To do:
Set down each of the records below exactly as it reads. No pictures go into the copy.

---------- Exercise materials ----------

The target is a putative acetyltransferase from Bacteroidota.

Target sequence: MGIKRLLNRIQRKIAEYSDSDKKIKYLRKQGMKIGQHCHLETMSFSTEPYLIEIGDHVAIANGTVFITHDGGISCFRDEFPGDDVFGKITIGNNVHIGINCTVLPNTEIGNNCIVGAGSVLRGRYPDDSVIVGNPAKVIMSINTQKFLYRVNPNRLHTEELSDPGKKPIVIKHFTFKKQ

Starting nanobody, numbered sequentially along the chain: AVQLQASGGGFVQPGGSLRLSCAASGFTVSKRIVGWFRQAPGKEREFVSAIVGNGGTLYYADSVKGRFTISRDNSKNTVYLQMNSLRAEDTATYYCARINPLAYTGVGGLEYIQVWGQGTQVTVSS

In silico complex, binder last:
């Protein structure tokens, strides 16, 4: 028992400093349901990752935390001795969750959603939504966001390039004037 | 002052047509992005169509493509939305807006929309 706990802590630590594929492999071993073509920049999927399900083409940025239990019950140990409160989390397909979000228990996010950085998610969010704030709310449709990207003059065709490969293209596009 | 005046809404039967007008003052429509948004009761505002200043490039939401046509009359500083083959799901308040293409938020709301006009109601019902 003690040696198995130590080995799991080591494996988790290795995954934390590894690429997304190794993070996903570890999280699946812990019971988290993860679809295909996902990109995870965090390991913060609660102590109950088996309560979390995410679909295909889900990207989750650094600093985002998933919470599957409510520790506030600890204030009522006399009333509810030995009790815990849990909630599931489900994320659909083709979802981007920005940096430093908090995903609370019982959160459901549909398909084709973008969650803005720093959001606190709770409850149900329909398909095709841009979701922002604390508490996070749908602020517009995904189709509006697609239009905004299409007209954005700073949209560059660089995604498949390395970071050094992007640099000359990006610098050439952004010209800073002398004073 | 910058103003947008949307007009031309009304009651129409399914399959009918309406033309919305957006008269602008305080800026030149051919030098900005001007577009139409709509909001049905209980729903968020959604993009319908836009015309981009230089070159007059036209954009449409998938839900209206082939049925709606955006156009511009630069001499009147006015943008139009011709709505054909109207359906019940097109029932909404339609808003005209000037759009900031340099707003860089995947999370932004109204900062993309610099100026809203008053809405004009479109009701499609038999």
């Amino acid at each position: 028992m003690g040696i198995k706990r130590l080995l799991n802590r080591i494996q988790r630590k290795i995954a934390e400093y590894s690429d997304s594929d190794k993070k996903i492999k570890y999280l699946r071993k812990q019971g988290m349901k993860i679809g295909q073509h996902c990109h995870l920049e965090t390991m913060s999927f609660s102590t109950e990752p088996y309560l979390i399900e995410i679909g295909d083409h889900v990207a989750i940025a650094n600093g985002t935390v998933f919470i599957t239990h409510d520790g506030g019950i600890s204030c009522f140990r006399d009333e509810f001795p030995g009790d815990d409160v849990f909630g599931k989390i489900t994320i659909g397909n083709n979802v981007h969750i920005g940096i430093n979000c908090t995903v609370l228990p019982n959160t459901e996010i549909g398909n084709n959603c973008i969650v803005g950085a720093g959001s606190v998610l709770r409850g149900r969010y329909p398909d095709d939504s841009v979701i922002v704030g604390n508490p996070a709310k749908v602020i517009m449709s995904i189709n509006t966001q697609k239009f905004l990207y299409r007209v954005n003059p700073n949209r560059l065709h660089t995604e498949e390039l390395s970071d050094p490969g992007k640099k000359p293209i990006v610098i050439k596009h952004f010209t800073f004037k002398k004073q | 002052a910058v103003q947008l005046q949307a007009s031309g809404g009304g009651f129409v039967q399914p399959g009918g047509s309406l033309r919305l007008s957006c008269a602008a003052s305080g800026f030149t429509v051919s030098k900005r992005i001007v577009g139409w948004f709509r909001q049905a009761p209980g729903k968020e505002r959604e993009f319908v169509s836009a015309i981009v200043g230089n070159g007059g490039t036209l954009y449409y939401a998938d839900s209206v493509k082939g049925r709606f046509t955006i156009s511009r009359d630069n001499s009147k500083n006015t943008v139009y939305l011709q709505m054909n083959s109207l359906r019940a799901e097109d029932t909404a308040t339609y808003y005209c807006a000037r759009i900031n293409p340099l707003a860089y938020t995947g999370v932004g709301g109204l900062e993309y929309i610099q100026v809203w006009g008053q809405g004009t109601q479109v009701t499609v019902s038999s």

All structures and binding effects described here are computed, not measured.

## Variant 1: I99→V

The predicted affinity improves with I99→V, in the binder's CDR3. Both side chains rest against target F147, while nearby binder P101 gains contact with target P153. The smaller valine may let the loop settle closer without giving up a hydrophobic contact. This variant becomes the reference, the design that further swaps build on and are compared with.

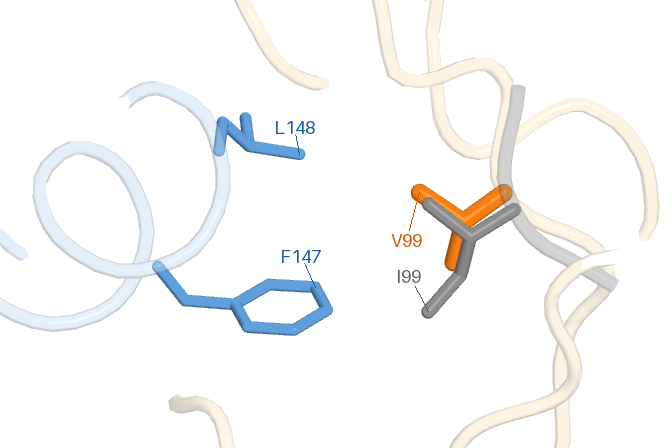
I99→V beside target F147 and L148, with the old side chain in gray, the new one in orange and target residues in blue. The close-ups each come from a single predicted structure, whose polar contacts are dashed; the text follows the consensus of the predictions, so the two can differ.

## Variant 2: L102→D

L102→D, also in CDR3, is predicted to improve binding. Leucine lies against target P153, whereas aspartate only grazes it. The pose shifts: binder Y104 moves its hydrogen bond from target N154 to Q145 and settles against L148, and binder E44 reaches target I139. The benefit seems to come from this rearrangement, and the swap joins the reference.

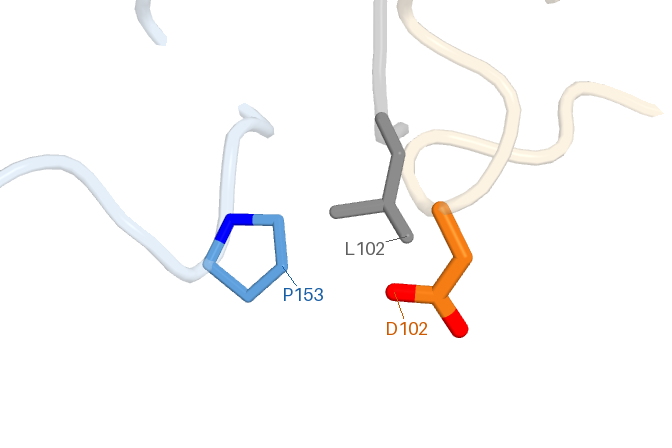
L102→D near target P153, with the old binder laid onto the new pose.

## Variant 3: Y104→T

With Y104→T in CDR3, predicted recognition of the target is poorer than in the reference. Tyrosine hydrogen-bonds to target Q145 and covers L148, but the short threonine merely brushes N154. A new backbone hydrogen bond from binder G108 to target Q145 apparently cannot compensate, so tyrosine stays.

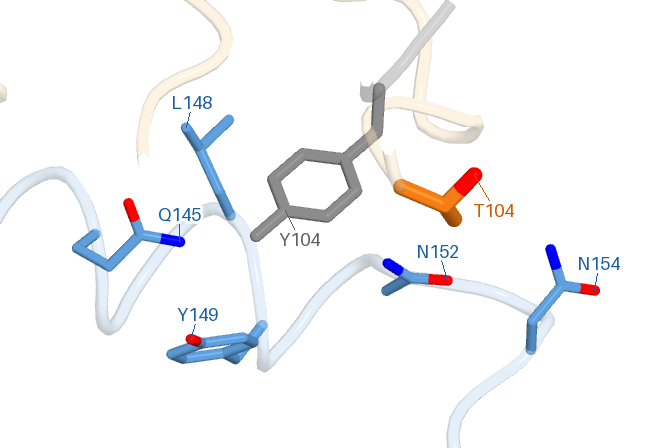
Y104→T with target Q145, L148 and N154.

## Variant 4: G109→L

----------

Answer to this problem:
The target is a putative acetyltransferase from Bacteroidota.

Target sequence: MGIKRLLNRIQRKIAEYSDSDKKIKYLRKQGMKIGQHCHLETMSFSTEPYLIEIGDHVAIANGTVFITHDGGISCFRDEFPGDDVFGKITIGNNVHIGINCTVLPNTEIGNNCIVGAGSVLRGRYPDDSVIVGNPAKVIMSINTQKFLYRVNPNRLHTEELSDPGKKPIVIKHFTFKKQ

Starting nanobody, numbered sequentially along the chain: AVQLQASGGGFVQPGGSLRLSCAASGFTVSKRIVGWFRQAPGKEREFVSAIVGNGGTLYYADSVKGRFTISRDNSKNTVYLQMNSLRAEDTATYYCARINPLAYTGVGGLEYIQVWGQGTQVTVSS

In silico complex, binder last:
């Protein structure tokens, strides 16, 4: 028992400093349901990752935390001795969750959603939504966001390039004037 | 002052047509992005169509493509939305807006929309 706990802590630590594929492999071993073509920049999927399900083409940025239990019950140990409160989390397909979000228990996010950085998610969010704030709310449709990207003059065709490969293209596009 | 005046809404039967007008003052429509948004009761505002200043490039939401046509009359500083083959799901308040293409938020709301006009109601019902 003690040696198995130590080995799991080591494996988790290795995954934390590894690429997304190794993070996903570890999280699946812990019971988290993860679809295909996902990109995870965090390991913060609660102590109950088996309560979390995410679909295909889900990207989750650094600093985002998933919470599957409510520790506030600890204030009522006399009333509810030995009790815990849990909630599931489900994320659909083709979802981007920005940096430093908090995903609370019982959160459901549909398909084709973008969650803005720093959001606190709770409850149900329909398909095709841009979701922002604390508490996070749908602020517009995904189709509006697609239009905004299409007209954005700073949209560059660089995604498949390395970071050094992007640099000359990006610098050439952004010209800073002398004073 | 910058103003947008949307007009031309009304009651129409399914399959009918309406033309919305957006008269602008305080800026030149051919030098900005001007577009139409709509909001049905209980729903968020959604993009319908836009015309981009230089070159007059036209954009449409998938839900209206082939049925709606955006156009511009630069001499009147006015943008139009011709709505054909109207359906019940097109029932909404339609808003005209000037759009900031340099707003860089995947999370932004109204900062993309610099100026809203008053809405004009479109009701499609038999």
């Amino acid at each position: 028992m003690g040696i198995k706990r130590l080995l799991n802590r080591i494996q988790r630590k290795i995954a934390e400093y590894s690429d997304s594929d190794k993070k996903i492999k570890y999280l699946r071993k812990q019971g988290m349901k993860i679809g295909q073509h996902c990109h995870l920049e965090t390991m913060s999927f609660s102590t109950e990752p088996y309560l979390i399900e995410i679909g295909d083409h889900v990207a989750i940025a650094n600093g985002t935390v998933f919470i599957t239990h409510d520790g506030g019950i600890s204030c009522f140990r006399d009333e509810f001795p030995g009790d815990d409160v849990f909630g599931k989390i489900t994320i659909g397909n083709n979802v981007h969750i920005g940096i430093n979000c908090t995903v609370l228990p019982n959160t459901e996010i549909g398909n084709n959603c973008i969650v803005g950085a720093g959001s606190v998610l709770r409850g149900r969010y329909p398909d095709d939504s841009v979701i922002v704030g604390n508490p996070a709310k749908v602020i517009m449709s995904i189709n509006t966001q697609k239009f905004l990207y299409r007209v954005n003059p700073n949209r560059l065709h660089t995604e498949e390039l390395s970071d050094p490969g992007k640099k000359p293209i990006v610098i050439k596009h952004f010209t800073f004037k002398k004073q | 002052a910058v103003q947008l005046q949307a007009s031309g809404g009304g009651f129409v039967q399914p399959g009918g047509s309406l033309r919305l007008s957006c008269a602008a003052s305080g800026f030149t429509v051919s030098k900005r992005i001007v577009g139409w948004f709509r909001q049905a009761p209980g729903k968020e505002r959604e993009f319908v169509s836009a015309i981009v200043g230089n070159g007059g490039t036209l954009y449409y939401a998938d839900s209206v493509k082939g049925r709606f046509t955006i156009s511009r009359d630069n001499s009147k500083n006015t943008v139009y939305l011709q709505m054909n083959s109207l359906r019940a799901e097109d029932t909404a308040t339609y808003y005209c807006a000037r759009i900031n293409p340099l707003a860089y938020t995947g999370v932004g709301g109204l900062e993309y929309i610099q100026v809203w006009g008053q809405g004009t109601q479109v009701t499609v019902s038999s």

All structures and binding effects described here are computed, not measured.

## Variant 1: I99→V

The predicted affinity improves with I99→V, in the binder's CDR3. Both side chains rest against target F147, while nearby binder P101 gains contact with target P153. The smaller valine may let the loop settle closer without giving up a hydrophobic contact. This variant becomes the reference, the design that further swaps build on and are compared with.

I99→V beside target F147 and L148, with the old side chain in gray, the new one in orange and target residues in blue. The close-ups each come from a single predicted structure, whose polar contacts are dashed; the text follows the consensus of the predictions, so the two can differ.

## Variant 2: L102→D

L102→D, also in CDR3, is predicted to improve binding. Leucine lies against target P153, whereas aspartate only grazes it. The pose shifts: binder Y104 moves its hydrogen bond from target N154 to Q145 and settles against L148, and binder E44 reaches target I139. The benefit seems to come from this rearrangement, and the swap joins the reference.

L102→D near target P153, with the old binder laid onto the new pose.

## Variant 3: Y104→T

With Y104→T in CDR3, predicted recognition of the target is poorer than in the reference. Tyrosine hydrogen-bonds to target Q145 and covers L148, but the short threonine merely brushes N154. A new backbone hydrogen bond from binder G108 to target Q145 apparently cannot compensate, so tyrosine stays.

Y104→T with target Q145, L148 and N154.

## Variant 4: G109→L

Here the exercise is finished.